Updated - January 01, 2023 at 08:18 PM.
Inflation is India has abated in November bringing all-round relief

Few would disagree with the proposition that 2022 actually turned out to be a pretty bad year, despite Covid receding in most parts of the world early on. The world was rocked by the Russia-Ukraine war in February, sending economies that were just trying to find their feet after Covid into yet another tailspin –induced by energy inflation (which has abated in recent months), followed by another round of supply disruptions.

If Russian President Vladimir Putin looks implacable to this day, China’s President Xi Jinping seems to have decided to flex the country’s military muscle after the October plenary of the Communist Party. India’s G-20 Presidency runs up against the challenge of containing a truculent, autocratic China, and keeping its ties with the US and Europe on an even keel, as the country maintains a studied neutrality in the ongoing war in Ukraine. But even as China has become an ‘X’ factor, not least because of a surge in Covid, there are good enough reasons to assume that 2023 will be a better year for the world – and for India.

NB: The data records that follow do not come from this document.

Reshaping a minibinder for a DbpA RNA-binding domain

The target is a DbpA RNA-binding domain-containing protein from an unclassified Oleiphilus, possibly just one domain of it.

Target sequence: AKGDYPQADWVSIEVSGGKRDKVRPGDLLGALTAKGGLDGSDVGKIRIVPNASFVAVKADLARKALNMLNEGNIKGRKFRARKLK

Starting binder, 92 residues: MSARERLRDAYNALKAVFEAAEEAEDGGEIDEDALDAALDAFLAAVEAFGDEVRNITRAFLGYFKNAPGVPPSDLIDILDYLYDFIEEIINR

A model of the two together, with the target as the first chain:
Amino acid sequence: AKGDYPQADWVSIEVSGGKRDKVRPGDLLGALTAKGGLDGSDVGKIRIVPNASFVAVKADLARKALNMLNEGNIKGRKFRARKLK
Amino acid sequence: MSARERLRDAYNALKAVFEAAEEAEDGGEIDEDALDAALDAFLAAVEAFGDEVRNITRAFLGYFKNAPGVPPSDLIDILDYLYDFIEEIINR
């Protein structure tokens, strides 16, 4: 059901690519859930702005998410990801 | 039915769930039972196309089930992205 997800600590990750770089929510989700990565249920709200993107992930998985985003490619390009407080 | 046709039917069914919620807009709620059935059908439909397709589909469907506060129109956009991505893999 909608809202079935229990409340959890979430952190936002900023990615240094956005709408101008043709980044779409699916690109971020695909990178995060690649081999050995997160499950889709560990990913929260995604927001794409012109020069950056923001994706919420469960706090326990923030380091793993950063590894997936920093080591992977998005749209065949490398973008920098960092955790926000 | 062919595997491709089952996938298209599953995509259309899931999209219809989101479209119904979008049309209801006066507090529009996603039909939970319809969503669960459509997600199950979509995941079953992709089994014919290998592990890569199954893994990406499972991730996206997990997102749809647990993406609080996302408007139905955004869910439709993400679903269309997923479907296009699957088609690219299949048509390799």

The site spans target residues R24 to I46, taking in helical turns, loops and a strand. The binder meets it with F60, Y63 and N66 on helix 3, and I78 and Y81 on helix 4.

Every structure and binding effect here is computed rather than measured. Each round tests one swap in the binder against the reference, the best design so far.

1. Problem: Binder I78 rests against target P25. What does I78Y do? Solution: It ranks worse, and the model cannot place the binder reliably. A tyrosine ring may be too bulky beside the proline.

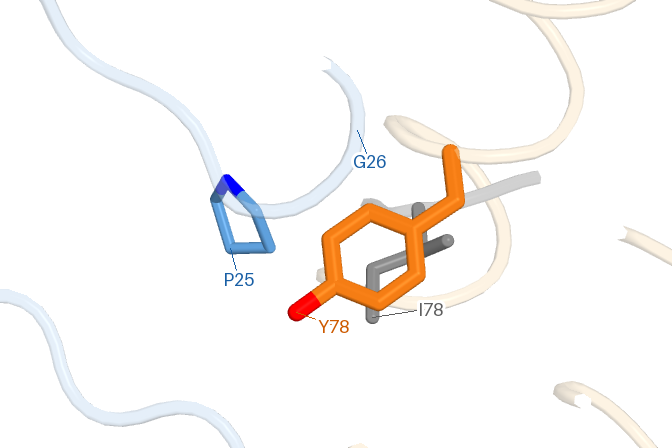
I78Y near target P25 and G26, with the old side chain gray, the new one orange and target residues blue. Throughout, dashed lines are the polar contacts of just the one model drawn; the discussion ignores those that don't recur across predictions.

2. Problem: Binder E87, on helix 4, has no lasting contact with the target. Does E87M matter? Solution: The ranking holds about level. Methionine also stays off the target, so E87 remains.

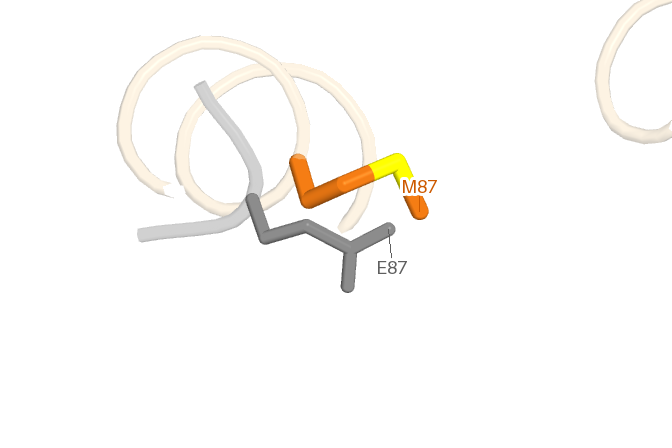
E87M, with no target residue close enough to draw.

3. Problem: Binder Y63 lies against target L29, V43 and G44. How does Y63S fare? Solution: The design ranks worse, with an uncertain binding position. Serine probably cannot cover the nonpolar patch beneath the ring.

Talk of recession could appear overblown, as the Bank of International Settlements chief Agustin Carstens has recently observed. According to him, central banks the world over are close to hitting their terminal rates. Inflation in the OECD is expected to fall from 9.4 per cent to 6.5 per cent and in the US from 6.2 per cent to 3.5 per cent, according to the OECD’s November 2022 assessment of the world economy. It says world growth could fall from 3.1 per cent to 2.2 per cent, “with the major Asian emerging-market economies accounting for close to three-quarters of global GDP growth in 2023”. But the Chinese economy, which grew by 3.3 per cent in 2022, may not go up to the expected 4.6 per cent if Covid does not abate soon. India is expected to grow 5.7 per cent this year, against 6.9 per cent in 2022, better than the rest of the world. Its strengths are its forex cover, receding inflation, its discounted oil imports and, above all, political stability – a cause for investor confidence despite a rising deficit on the current account.

Another happy augury is that the financial froth brought upon by years of easy money and loose fiscal policy post-Covid has been drained out. The crypto rout and the FTX implosion were waiting to happen as interest rates tightened rapidly in the US. The return to sanity in the world of finance comes as a great relief – despite the rout in global equities, the worst since 2008. But 2022 has set the trend in some other ways. The US’ Inflation Reduction Act passed in August is protectionist in its renewables push. Deglobalisation is back, and that can hurt trade and growth, even if India gains from re-ordering of supply chains. Ultimately, the prospects for 2023 would depend on when and how the Ukraine war ends. Chances are that 2023 could turn out to be the normal year that 2022 was expected to be.